Site de promotion des cultures et des langues créoles
Annou voyé kreyòl douvan douvan

La montagne rouge / 27

Troisième partie

José Le Moigne

Rouge 27

Photo José Le Moigne.

Cinquante kilomètres pour rejoindre Scrignac. C’est peu, même par des routes tortueuses. C’est peu, mais c’est très long pour les villages traversés. Les Allemands n’avaient rien fait pour tenir l’expédition secrète. Aussi, bien que rien n’indiquât qu’ils perdraient de leur temps à s’arrêter dans les hameaux, ce fût la panique totale. N’est-ce pas, un hangar incendié au passage ; un tir de mitraillette lâché pour le plaisir ; un vieillard piétiné, une jeune fille violée, rien ne pouvait s’exclure. Le bruit avait couru qu’un jour à Bolazec, une troupe en goguette avait mitraillé un troupeau. Alors, on se cachait derrière les volets clos et on ne consentait à mettre le nez dehors que lorsque la colonne, dans une levée de poussière jaune, avait quitté le territoire de la commune.

Scrignac n’avait pas attendu l’arrivée de la meute. Après une brève concertation, dès la fuite de l’escorte, on avait déserté la ville et seul le maire demeurait à son poste. Cependant, avant de fuir comme les autres, Georges Bloas, un des écervelés par qui le malheur arrivait, lui avait indiqué, comme s’il voulait par-là soulager sa conscience, l’endroit où se trouvaient les corps des officiers allemands. C’était une bien terrible charge qu’il laissait à l’édile. Le pauvre se rongeait la cervelle. Quelle attitude devrait-il adopter quand la troupe serait là? Dire? Ne pas dire? Se décharger d’un coup ou bien tergiverser?  Il n’eut pas à se tourmenter longtemps. Des bottes claquèrent dans le couloir, on enfonça sa porte avec fracas, on se saisit de sa personne.

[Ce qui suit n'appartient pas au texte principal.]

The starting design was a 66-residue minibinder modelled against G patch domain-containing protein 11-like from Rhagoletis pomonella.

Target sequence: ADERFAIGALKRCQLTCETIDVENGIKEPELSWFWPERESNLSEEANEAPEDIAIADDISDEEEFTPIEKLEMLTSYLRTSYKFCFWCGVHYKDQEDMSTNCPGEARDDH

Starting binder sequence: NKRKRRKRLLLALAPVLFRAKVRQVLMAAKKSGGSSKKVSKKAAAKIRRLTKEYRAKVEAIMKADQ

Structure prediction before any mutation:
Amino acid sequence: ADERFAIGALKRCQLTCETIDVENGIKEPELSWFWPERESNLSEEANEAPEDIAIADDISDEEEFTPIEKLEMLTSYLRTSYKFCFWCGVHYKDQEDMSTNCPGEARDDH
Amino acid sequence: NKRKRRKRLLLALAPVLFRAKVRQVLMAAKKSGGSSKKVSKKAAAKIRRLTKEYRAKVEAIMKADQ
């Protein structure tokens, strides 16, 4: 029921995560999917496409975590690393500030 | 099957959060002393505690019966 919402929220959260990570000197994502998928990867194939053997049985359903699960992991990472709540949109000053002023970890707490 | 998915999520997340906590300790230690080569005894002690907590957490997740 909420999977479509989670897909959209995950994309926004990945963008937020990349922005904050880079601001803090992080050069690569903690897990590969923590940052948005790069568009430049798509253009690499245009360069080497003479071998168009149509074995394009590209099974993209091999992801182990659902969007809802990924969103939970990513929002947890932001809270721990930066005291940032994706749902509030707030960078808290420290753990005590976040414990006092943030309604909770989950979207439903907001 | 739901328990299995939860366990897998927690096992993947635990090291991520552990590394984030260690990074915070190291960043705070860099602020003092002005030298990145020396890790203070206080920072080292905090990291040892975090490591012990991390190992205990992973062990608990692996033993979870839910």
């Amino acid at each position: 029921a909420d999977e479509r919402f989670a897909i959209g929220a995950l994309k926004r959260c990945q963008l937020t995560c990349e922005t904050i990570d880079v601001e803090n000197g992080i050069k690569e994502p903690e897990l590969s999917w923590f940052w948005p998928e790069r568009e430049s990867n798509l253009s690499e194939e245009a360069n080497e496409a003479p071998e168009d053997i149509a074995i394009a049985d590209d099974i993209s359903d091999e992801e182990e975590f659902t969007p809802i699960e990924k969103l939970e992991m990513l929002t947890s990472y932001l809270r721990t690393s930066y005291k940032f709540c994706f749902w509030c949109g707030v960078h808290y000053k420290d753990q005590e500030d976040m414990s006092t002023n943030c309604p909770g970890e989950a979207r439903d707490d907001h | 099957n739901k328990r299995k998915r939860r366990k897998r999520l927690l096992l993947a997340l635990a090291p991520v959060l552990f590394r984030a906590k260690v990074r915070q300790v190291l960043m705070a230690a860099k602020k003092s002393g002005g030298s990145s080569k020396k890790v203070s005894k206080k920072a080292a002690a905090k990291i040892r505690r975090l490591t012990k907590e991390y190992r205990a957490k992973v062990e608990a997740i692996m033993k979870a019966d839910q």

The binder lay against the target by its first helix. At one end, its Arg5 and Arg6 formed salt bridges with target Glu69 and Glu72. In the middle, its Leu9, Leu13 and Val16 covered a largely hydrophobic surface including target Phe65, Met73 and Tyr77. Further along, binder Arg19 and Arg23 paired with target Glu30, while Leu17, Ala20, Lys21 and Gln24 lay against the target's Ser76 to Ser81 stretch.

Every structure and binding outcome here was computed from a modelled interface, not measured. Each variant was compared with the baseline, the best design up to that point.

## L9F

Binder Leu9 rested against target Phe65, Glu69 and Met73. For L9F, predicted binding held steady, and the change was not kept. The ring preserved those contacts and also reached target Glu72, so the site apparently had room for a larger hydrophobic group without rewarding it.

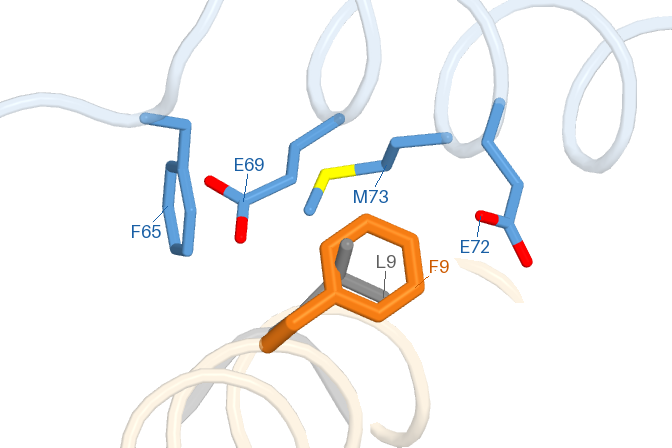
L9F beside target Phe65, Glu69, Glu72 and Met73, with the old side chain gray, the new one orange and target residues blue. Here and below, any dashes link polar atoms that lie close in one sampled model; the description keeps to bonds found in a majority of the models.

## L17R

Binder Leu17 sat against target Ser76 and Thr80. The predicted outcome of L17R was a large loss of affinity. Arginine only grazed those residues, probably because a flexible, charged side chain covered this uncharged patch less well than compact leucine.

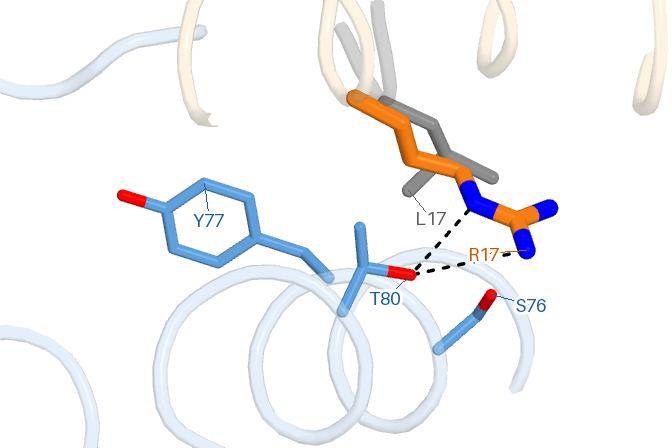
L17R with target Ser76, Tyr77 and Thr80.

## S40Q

— Où sont les corps de nos camarades?

Le maire ne faisait pas le poids et le savait. Tous ses administrés étant à présent à l’abri, il pouvait se permettre de cracher le morceau.

La chasse commença.   

La horde commença par piller les maisons puis, après s’être emparée de la gendarmerie du Huelgoat, les mains libres à présent, comme une volée de doryphores, se répandit sur les campagnes alentour. De temps en temps, histoire d’asseoir sa légitimé, Bardell faisait fusiller un ou deux prisonniers. Mais le reste du temps, certain qu’il ne le décevrait pas, il laissait à Roeder la bride sur le cou et celui-ci n’y allait pas avec le dos de la cuillère. Jours après jours, des centaines de soldats, la formation Perrot, les salopards de Daigre, sans oublier le Kommando de Landerneau, ratissaient les bois et la montagne.  Cela durait depuis plus de dix jours et si on n’y mettait pas fin, il en serait bientôt fini de Scrignac et du maquis de la montagne.  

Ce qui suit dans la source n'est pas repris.